IL SETTEROSA PUNTA ALLA LEADERSHIP DEL GIRONE PER APPRODARE IN SEMIFINALE.



Ecco la situazione dopo le prime due giornate:


Girone A
USA 3
Italia 3
China 2
Russia 0

Girone B
Ungheria 3
Australia 3
Olanda 2
Grecia 0


Le prime squadre di ogni girone approderanno direttamente in semifinale e affronteranno le vincenti tra le seconde e le terze classificate.
Il setterosa dopo le due ottime prestazioni,rispettivamente contro le campionesse europee e le campionesse del mondo punta di chiudere la qualificazione al primo posto,che consentirebbe alle azzurre di evitare i pericolosissimi quarti di finale ed avere qualche giorno di riposo in più.


giovedì 31 luglio 2008

8 anni di pallanuoto femminile alle olimpiadi dell’otto, otto duemilaotto.
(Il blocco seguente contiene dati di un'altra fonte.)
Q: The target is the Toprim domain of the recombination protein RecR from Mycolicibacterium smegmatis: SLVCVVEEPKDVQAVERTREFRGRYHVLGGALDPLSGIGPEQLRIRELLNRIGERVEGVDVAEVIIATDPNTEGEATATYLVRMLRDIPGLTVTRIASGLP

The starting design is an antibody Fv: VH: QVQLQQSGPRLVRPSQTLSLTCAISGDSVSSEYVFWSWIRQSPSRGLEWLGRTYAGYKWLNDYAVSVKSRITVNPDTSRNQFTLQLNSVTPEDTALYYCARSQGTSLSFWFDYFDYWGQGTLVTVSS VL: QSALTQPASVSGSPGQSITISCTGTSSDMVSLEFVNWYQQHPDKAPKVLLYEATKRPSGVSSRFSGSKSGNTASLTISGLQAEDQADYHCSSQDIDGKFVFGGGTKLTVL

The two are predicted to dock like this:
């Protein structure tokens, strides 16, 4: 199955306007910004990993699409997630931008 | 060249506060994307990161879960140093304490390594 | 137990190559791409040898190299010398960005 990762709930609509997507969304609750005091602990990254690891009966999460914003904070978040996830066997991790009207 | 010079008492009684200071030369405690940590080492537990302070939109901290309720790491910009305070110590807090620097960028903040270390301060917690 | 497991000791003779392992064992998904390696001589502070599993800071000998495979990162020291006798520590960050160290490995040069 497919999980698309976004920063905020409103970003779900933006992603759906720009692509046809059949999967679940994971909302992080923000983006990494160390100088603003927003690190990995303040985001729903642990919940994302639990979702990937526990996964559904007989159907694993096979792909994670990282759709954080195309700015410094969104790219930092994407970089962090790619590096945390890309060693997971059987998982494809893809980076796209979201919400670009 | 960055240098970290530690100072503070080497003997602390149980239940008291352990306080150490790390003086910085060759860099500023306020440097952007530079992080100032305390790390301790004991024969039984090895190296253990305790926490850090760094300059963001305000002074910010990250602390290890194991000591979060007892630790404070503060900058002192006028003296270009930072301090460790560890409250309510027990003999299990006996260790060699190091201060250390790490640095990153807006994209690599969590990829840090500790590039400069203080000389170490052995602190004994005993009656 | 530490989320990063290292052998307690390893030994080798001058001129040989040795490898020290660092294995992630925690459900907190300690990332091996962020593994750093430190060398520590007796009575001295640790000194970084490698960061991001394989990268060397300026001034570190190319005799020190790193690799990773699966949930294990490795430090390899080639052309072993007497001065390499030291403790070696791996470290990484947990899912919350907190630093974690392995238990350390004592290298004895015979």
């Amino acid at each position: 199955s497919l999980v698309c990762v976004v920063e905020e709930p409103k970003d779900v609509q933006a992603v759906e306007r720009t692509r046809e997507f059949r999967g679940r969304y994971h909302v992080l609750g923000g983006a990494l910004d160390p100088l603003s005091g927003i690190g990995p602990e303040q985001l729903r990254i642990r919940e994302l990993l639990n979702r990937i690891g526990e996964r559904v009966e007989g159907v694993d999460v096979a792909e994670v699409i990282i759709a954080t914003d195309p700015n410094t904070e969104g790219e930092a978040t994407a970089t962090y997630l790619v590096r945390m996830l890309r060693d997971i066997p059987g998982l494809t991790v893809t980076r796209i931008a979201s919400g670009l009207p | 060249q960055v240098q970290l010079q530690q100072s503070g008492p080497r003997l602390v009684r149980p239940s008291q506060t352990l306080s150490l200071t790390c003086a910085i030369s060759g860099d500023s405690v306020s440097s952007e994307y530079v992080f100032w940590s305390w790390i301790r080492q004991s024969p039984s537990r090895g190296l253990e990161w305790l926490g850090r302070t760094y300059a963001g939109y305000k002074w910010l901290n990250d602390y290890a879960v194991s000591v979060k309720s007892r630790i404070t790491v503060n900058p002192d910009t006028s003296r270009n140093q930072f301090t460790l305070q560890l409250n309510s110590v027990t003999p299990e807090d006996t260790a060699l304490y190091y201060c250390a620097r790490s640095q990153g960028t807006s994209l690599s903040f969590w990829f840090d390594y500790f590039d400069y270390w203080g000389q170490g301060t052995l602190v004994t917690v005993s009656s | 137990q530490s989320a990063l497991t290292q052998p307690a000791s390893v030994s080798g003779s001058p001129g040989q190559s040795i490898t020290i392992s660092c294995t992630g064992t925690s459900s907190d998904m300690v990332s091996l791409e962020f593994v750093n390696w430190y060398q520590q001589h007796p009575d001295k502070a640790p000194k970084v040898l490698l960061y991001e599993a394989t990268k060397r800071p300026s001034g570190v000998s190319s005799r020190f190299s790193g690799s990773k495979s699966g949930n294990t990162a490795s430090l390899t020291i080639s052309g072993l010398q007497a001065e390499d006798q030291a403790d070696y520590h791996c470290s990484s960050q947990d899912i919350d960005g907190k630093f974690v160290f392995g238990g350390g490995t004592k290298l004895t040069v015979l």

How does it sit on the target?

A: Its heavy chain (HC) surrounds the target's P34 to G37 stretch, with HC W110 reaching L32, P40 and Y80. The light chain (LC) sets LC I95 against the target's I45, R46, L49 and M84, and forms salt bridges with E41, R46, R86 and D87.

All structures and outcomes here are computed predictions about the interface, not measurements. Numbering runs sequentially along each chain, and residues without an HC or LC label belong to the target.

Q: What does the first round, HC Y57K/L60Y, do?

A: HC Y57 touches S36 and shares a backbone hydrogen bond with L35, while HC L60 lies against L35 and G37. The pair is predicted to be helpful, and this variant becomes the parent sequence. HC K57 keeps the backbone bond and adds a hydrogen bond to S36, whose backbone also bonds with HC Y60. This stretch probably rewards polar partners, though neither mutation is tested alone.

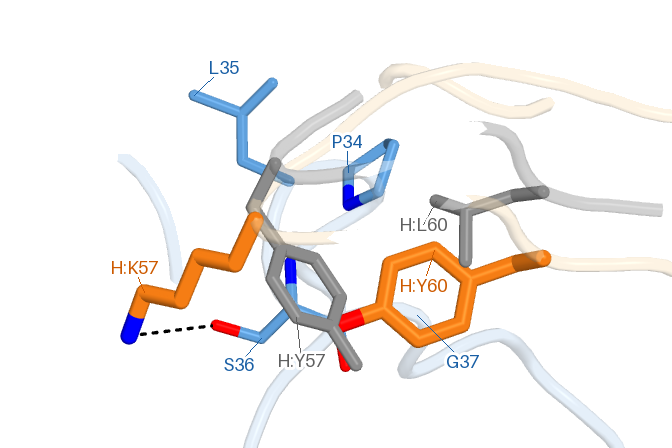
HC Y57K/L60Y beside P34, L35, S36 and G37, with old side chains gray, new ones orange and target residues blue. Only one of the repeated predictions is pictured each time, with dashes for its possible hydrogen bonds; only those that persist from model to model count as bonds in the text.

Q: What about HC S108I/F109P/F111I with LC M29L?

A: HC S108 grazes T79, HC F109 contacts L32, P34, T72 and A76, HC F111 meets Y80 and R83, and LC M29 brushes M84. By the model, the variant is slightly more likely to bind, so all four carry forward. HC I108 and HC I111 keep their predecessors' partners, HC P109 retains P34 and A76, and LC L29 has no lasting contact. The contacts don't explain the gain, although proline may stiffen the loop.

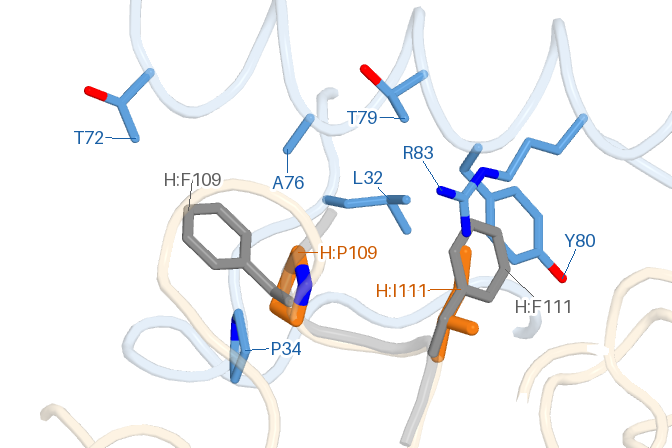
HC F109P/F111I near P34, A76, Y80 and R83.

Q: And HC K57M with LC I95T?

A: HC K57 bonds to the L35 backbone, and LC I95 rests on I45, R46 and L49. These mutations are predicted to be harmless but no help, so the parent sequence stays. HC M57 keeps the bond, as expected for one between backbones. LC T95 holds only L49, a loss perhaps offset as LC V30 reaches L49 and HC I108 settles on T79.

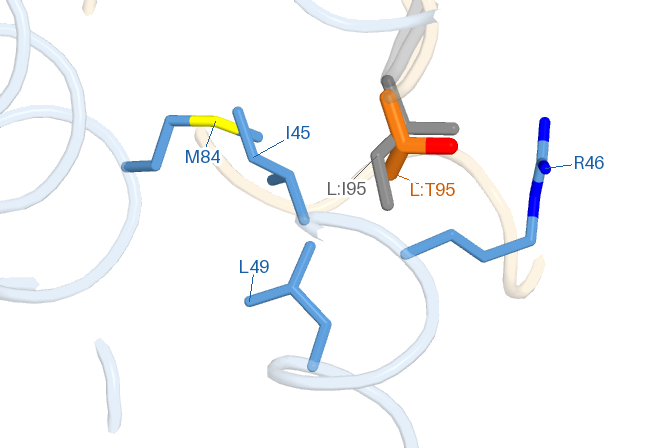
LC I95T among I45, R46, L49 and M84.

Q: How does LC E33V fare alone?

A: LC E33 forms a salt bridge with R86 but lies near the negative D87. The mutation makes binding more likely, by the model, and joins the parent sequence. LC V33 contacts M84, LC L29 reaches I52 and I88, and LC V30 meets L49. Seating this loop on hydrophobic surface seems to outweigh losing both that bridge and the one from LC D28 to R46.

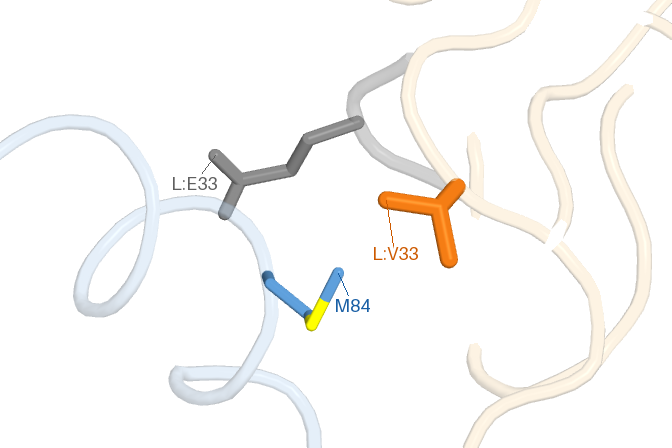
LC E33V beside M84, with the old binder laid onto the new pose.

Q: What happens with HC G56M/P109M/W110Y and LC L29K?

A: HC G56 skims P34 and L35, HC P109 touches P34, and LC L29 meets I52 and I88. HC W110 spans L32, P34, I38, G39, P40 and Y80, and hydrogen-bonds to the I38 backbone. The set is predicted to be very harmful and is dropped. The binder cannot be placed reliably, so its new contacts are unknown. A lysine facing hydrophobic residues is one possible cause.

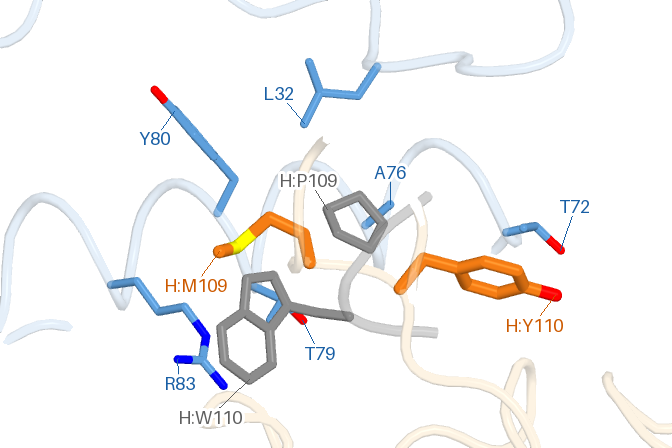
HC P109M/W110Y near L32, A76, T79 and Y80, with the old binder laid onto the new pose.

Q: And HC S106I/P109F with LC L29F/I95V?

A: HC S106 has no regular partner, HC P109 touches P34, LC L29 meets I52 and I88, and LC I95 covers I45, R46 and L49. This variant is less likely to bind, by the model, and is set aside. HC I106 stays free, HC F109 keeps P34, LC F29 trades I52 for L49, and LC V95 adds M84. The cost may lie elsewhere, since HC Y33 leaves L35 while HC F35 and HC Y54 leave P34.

Otto anni fa, la pallanuoto femminile faceva il suo ingresso nello sport che conta, le porte della città olimpica di Sydney si spalancavano al rosa pallanuotistico.
Sei le squadre che parteciparono a quei giochi: Australia, Canada, Olanda, USA, Kazakistan e Russia.
Alla fine fu l’Australia, la squadra di casa, a conquistare l’oro a cinque cerchi, battendo in finale gli Stati Uniti per 4-3. La Russia conquistò il bronzo battendo, anche lei per 4-3 l’Olanda.
L’Italia in quell’occasione, non riuscì a qualificarsi, il torneo pre-olimpico di Palermo, dove le azzurre si presentavano da campionesse mondiali in carica ed europee, non regalò il pass per i primi storici giochi di questa disciplina.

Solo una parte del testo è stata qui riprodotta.